Tara described the area’s demographics.  Miners live in Metaline Falls, Metaline, Ione, Newport, Colville and other communities.  Some grew up in the area.  Others moved there because of the mine.  Many rent apartments and stay in hotels, because mining is uncertain.  They leave their families in one place and work on contract in different places. 

Some brought their families and bought homes. 

Job opportunities are limited, so it’s uncertain how many of the region’s population of nearly 1,000—258 people in Metaline Falls, 479 in Ione, 162 in Metaline and more outside the towns—will stay.

The Selkirk School District might lose 80 of about 350 students and the state funding that comes with them. 

Tara said few miners are in the churches.

Her church and others have experienced a decline because young and middle-aged members have moved away for jobs and older people for medical care. 
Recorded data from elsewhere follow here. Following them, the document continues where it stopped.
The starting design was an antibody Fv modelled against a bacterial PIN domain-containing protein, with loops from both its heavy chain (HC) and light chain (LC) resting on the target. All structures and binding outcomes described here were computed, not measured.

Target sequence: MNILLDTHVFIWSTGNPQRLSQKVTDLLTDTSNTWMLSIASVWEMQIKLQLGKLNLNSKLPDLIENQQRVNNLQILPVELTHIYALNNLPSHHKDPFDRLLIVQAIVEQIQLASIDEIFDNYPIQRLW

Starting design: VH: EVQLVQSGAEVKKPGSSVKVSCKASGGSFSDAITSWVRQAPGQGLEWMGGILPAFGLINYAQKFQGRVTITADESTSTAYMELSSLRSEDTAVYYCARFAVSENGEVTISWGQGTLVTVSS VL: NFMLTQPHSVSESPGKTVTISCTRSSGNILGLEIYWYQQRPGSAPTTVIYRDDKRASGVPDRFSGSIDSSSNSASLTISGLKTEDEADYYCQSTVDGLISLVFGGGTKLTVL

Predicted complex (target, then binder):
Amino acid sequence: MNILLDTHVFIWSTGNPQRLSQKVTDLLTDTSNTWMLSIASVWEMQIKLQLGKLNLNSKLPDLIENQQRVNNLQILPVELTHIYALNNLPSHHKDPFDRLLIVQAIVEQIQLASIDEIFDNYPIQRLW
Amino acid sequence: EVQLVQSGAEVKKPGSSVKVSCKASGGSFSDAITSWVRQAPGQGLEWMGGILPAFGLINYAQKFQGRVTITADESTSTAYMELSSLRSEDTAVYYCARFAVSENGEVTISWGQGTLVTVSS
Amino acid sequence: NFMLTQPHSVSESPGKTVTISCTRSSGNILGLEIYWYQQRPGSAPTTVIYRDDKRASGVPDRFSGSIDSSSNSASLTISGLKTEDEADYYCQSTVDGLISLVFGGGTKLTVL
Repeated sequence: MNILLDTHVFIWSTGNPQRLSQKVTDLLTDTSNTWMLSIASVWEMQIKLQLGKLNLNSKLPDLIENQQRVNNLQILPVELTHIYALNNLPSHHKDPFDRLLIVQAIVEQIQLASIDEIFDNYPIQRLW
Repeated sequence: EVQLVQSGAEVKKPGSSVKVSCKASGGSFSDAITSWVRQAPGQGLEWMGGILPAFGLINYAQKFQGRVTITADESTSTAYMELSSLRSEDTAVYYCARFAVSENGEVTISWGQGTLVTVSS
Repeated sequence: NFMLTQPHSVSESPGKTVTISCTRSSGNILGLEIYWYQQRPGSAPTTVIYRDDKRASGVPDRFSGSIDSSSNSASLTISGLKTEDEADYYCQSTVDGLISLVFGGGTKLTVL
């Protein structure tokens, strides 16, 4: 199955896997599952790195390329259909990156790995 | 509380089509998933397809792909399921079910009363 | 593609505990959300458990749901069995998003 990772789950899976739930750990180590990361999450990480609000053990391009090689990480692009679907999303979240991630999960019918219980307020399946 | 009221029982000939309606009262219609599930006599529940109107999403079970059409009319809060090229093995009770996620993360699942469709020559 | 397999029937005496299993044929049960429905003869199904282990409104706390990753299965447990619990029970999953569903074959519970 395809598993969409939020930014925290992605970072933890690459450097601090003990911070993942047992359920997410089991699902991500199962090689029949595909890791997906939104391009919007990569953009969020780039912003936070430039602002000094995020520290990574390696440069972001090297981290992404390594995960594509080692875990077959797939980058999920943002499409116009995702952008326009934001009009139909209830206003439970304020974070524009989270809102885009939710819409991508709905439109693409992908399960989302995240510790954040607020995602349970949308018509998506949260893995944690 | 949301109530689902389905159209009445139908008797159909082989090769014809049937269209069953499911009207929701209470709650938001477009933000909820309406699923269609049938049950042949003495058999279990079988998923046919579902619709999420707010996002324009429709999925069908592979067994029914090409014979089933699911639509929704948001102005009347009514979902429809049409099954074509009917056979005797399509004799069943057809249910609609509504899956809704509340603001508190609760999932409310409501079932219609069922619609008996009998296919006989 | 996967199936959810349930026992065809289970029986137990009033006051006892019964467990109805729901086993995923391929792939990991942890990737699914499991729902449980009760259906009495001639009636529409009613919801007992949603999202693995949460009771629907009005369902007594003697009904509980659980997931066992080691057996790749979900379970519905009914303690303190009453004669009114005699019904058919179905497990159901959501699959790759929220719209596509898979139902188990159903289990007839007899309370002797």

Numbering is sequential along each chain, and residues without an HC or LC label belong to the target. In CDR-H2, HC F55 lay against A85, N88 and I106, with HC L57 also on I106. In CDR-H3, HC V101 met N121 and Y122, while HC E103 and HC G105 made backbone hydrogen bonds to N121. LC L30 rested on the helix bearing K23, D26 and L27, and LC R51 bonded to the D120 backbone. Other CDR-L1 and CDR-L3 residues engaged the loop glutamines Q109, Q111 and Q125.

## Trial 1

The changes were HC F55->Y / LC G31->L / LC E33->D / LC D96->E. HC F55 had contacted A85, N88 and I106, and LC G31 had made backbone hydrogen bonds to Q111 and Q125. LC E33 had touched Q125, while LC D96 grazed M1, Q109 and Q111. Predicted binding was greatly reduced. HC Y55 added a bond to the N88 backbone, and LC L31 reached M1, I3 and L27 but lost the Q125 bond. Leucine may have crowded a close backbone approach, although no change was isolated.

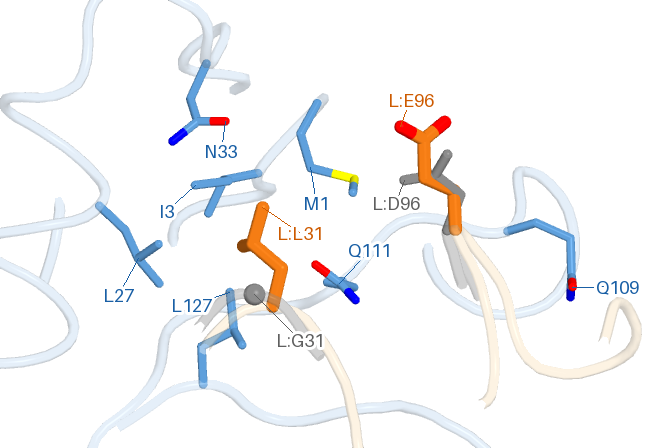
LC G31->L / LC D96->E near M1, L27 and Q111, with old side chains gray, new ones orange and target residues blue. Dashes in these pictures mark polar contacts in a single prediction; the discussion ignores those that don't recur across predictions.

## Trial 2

Recently, she and several pastors formed the North Pend Oreille Ministers’ Association to address why only 30 percent of the people in the area attend churches and to seek ways to help them in their lives and spiritual journeys.

“Many have no tradition of church in their lives and no sense of need to be in a church,” said Tara, who performs marriages and funerals for many of them. 

One dynamic the association has been considering is how face-to-face relationships and community have declined with access to the internet and email.

 “We see that many students go home and sit in front of the computer rather than visiting friends in person,” she said. 

Tara values sitting down with the city council in person to discuss the emergency plan, infrastructure maintenance, zoning and other issues.  She also uses email to connect with state government officials and other mayors.

The pastors recognize that church attendance is no longer the social norm as it may have been in the 1940s and 1950s.

Tara observed that even in that heyday, few 1950s TV characters went to church, and despite religious themes of ‘Seventh Heaven’ and ‘Touched by an Angel’ in the 1970s, people preferred watching a show about angels rather than talking about angels at church.

A proponent of separation of church and state, Tara added that being mayor does not draw more people to her church.

Sometimes her roles overlap.  Invited to the Veterans’ Day Dinner at the American Legion as mayor to honor the volunteer fire fighters, she was asked on arriving to bless the meal as the pastor.

“I pray often for guidance for each role I’m in, but do not lead prayer at city council,” she said.